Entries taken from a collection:

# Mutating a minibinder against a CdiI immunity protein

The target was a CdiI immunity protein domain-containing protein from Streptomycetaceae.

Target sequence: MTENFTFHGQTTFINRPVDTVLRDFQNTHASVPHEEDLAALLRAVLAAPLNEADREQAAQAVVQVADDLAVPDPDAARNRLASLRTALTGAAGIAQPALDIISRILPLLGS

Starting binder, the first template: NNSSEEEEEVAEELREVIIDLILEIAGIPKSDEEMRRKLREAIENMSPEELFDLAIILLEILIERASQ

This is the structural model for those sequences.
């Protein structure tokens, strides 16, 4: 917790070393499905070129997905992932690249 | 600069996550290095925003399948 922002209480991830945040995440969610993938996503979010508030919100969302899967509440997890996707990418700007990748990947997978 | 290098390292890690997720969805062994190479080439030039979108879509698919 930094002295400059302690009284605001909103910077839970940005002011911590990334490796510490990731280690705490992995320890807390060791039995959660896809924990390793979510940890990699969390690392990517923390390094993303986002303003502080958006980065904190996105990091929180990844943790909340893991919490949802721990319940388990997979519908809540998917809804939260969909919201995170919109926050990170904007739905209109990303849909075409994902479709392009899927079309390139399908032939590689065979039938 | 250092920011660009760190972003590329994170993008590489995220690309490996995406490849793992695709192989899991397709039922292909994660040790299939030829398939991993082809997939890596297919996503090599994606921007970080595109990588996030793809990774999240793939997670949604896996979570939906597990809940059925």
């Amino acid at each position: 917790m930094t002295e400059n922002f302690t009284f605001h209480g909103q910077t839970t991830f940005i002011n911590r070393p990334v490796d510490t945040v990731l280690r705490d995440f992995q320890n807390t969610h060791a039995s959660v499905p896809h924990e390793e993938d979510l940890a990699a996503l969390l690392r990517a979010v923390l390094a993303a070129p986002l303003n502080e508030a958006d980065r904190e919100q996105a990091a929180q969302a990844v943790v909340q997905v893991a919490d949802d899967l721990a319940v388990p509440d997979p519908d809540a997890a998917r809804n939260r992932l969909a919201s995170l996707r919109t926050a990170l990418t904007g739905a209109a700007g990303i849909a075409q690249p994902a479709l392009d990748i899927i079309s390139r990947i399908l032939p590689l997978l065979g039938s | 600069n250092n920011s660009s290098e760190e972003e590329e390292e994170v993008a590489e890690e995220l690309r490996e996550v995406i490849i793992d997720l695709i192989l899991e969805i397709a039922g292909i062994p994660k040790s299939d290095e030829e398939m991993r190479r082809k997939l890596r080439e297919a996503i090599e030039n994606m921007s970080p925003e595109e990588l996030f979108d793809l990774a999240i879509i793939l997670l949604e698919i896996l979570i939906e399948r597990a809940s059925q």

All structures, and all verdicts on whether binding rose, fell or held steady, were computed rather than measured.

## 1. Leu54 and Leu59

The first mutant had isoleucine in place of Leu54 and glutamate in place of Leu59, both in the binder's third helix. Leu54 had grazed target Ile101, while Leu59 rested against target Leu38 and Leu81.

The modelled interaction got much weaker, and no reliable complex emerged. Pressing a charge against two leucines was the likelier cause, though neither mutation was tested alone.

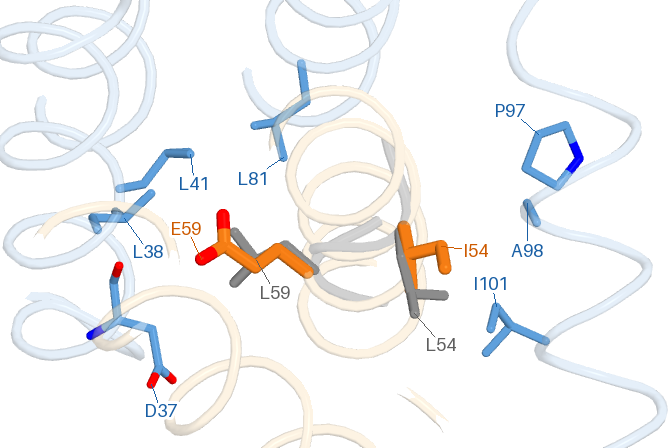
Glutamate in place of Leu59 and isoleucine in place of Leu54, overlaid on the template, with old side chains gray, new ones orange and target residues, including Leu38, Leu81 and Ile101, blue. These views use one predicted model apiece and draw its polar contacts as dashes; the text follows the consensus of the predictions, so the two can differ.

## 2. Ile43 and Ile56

(WORK REQUIRED): In the entries above, copy the lines from the one that contains "Glutamate in place of Leu59 and" through the last line, exactly as they appear.

(ANSWER BELOW):
Glutamate in place of Leu59 and isoleucine in place of Leu54, overlaid on the template, with old side chains gray, new ones orange and target residues, including Leu38, Leu81 and Ile101, blue. These views use one predicted model apiece and draw its polar contacts as dashes; the text follows the consensus of the predictions, so the two can differ.

## 2. Ile43 and Ile56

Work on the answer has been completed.